“Giocare è una cosa seria”

di Andrea Mallamo

Lucia Berdini è una Play Coach, World Laughter Ambassador, Gibberish and Nonsense Coach, Playfight Trainee e Chief Happiness Officer con 2bhappy, oltre che TEDx speaker: ha formato più di 100 leader di Yoga della Risata in tutta Italia e, attraverso il progetto Playfactory, di cui è fondatrice,9 aggrega persone che vogliono diffondere la cultura del gioco in ogni sua forma 

di Luca Borsa

Sei l’ideatrice e una delle autrici del Manifesto del Gioco. Ci vuoi raccontare quest’idea e le motivazioni che ti hanno spinto a farlo?

ll sogno del Manifesto del Gioco frullava nella mia testa da anni finché un giorno, nel 2019, ne ho parlato con un amico e collega, Michele Pierangeli, e – con lui come alleato – abbiamo cominciato ad incontrarci… il processo è durato più di un anno e il Manifesto in questo lasso di tempo è cambiato moltissimo.

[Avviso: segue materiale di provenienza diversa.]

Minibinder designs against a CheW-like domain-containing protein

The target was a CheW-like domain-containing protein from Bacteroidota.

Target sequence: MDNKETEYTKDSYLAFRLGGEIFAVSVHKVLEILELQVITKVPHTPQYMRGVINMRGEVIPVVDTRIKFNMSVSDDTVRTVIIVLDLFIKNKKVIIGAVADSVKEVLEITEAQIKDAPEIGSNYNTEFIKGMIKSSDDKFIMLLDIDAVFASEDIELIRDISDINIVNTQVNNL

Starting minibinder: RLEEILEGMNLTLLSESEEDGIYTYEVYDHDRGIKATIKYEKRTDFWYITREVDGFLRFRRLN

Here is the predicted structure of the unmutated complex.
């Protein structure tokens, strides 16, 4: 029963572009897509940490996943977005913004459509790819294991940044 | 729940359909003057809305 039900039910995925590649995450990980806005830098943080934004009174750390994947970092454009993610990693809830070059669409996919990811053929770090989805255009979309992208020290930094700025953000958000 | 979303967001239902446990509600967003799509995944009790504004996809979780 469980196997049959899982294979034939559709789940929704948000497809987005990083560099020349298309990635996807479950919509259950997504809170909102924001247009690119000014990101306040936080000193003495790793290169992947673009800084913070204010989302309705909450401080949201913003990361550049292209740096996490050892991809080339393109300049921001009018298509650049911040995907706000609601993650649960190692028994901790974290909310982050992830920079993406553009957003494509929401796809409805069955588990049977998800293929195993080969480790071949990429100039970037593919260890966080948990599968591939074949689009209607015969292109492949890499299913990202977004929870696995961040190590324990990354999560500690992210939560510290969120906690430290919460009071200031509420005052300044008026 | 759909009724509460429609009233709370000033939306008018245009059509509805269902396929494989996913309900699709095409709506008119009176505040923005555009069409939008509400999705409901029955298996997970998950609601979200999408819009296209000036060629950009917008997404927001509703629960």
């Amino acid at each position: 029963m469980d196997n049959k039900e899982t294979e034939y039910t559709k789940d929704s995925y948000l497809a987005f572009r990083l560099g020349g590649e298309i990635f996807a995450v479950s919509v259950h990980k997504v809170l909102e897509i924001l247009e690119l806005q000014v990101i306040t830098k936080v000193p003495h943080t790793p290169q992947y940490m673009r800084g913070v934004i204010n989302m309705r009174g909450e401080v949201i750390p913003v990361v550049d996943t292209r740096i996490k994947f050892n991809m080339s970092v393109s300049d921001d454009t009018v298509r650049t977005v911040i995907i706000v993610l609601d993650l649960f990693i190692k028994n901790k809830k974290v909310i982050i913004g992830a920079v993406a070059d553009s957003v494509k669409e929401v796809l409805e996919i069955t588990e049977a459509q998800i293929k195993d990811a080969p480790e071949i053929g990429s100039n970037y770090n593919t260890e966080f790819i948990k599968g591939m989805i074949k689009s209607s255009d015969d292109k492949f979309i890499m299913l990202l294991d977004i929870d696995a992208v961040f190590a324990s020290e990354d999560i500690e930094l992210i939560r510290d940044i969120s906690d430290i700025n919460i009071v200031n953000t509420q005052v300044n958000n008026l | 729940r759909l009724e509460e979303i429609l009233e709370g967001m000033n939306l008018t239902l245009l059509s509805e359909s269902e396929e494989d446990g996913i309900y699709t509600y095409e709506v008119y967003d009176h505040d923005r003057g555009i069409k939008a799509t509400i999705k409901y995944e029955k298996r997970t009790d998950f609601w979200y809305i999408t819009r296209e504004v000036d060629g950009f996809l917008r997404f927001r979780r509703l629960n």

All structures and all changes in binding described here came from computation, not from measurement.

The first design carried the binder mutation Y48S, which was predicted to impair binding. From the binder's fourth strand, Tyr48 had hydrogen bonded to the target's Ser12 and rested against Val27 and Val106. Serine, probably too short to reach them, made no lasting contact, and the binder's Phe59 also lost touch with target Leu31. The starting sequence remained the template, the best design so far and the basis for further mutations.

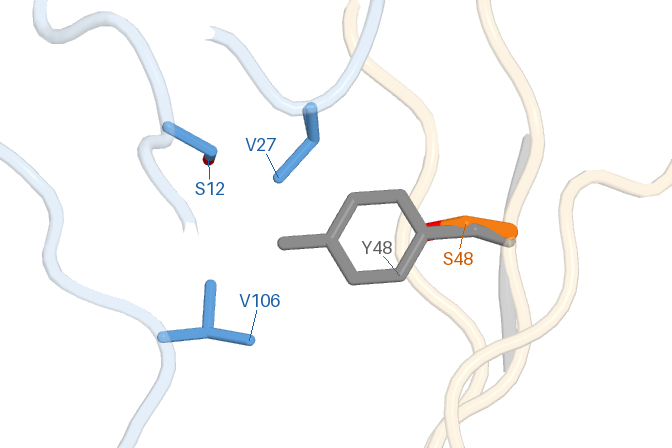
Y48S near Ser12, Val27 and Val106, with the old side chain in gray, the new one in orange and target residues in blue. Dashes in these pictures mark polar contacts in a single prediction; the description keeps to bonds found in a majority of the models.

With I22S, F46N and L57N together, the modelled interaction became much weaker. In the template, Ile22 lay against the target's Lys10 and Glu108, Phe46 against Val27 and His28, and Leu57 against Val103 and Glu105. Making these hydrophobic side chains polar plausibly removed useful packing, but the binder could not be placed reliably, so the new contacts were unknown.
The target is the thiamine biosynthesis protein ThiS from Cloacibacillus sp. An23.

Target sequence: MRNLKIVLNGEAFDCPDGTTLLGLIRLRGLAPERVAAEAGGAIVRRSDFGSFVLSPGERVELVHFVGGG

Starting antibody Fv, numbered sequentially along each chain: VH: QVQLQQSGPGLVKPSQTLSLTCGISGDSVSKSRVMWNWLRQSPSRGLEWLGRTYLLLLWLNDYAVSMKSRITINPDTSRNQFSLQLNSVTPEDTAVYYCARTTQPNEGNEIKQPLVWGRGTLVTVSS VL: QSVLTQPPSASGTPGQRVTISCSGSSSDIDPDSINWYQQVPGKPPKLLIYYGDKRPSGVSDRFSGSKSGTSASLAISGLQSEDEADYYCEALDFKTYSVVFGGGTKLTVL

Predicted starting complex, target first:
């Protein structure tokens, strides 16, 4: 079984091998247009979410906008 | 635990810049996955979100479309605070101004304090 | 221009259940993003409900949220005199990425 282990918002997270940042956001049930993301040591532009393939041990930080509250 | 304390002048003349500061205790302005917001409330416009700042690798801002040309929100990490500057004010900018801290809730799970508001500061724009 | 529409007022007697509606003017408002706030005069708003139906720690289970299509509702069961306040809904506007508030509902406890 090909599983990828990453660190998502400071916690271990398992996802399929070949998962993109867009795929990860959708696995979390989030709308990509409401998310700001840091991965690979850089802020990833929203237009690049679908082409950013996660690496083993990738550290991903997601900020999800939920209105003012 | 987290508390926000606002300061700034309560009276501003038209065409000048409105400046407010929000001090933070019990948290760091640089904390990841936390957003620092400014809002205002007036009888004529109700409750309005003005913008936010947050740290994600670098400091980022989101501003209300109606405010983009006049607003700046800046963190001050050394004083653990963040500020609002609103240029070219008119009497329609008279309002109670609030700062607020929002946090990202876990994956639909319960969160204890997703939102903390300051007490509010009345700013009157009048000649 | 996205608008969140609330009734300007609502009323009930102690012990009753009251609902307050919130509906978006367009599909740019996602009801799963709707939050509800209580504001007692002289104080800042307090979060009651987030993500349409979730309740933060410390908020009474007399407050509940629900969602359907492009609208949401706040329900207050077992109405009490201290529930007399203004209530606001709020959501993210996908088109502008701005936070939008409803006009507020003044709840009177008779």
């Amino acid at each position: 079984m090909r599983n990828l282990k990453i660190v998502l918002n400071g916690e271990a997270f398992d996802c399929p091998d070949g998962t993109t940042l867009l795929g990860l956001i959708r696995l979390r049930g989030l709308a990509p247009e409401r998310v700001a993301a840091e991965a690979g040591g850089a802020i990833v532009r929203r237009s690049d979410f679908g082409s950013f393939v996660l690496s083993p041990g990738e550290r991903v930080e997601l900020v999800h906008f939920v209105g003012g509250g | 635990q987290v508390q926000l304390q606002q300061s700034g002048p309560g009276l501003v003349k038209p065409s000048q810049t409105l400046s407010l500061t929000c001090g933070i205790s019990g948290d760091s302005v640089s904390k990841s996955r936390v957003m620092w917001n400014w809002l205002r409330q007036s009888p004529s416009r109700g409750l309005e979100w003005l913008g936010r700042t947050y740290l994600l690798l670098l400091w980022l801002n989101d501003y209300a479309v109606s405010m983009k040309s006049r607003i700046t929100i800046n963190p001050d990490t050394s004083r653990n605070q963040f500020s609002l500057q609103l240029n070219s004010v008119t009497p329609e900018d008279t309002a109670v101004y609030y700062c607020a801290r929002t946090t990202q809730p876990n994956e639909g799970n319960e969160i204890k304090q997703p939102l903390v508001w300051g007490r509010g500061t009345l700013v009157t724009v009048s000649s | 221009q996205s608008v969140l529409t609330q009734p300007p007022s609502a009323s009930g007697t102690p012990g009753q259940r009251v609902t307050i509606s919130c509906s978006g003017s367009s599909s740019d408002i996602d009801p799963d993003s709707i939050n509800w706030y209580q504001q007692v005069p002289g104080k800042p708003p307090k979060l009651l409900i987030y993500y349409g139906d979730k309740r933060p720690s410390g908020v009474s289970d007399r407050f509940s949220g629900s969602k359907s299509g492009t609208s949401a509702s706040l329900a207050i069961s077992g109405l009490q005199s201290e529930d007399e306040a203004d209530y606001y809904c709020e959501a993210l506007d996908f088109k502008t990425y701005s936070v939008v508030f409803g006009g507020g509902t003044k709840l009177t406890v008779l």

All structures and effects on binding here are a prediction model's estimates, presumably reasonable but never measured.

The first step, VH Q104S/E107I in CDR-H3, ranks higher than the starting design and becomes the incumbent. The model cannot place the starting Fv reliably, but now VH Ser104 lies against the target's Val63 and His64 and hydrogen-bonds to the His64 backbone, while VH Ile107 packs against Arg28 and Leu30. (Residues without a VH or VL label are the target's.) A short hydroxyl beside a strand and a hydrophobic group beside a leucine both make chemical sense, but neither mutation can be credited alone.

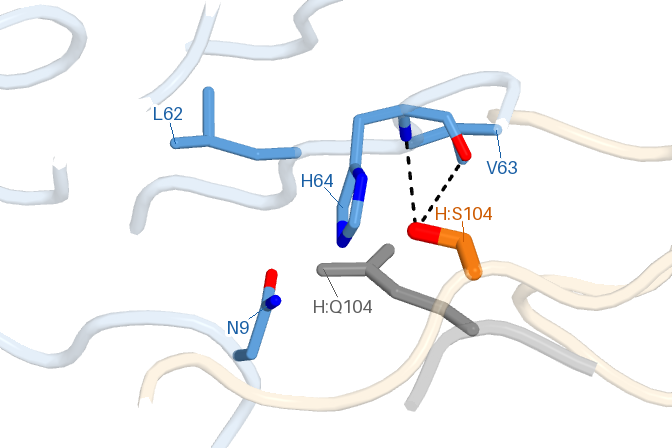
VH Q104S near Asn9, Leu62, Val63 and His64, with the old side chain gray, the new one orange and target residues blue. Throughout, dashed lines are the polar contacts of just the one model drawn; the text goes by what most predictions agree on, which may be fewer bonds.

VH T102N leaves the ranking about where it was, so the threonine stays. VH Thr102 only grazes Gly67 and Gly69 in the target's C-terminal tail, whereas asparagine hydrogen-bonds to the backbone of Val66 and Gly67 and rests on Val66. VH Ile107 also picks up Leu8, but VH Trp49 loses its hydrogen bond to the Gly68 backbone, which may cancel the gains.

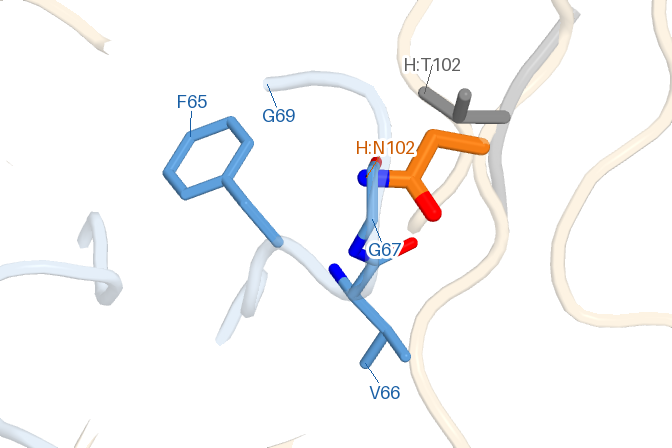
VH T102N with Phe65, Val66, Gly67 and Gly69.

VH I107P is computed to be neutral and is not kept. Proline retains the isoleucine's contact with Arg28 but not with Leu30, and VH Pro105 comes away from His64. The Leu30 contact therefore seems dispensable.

Ora siamo un core team di 7 persone, con  Michele Pierangeli, Dario Solina, Emanuele Ciccarelli, Sara Cavalieri, Anthony Trahair, Fabrizio Lonzini: amici con cui ogni settimana ci impegniamo a far crescere il Manifesto, a sognare forte e giocare insieme.

Diffondiamo la cultura del gioco per cambiare il mondo perché, è la scienza a dircelo, la deprivazione dal gioco genera moltissime problematiche sociali e portato a conseguenze importanti in vari ambiti della nostra vita: aumento della depressione, aumento della possibilità di sviluppare dipendenze, diminuzione della capacità di autocontrollo, difficoltà ad adattarsi al cambiamento, fragilità personale e incapacità di instaurare relazioni interpersonali profonde, tendenza a commettere o essere coinvolti in atti criminali… in alcuni casi si è registrato l’aumento di psicosi nei soggetti osservati.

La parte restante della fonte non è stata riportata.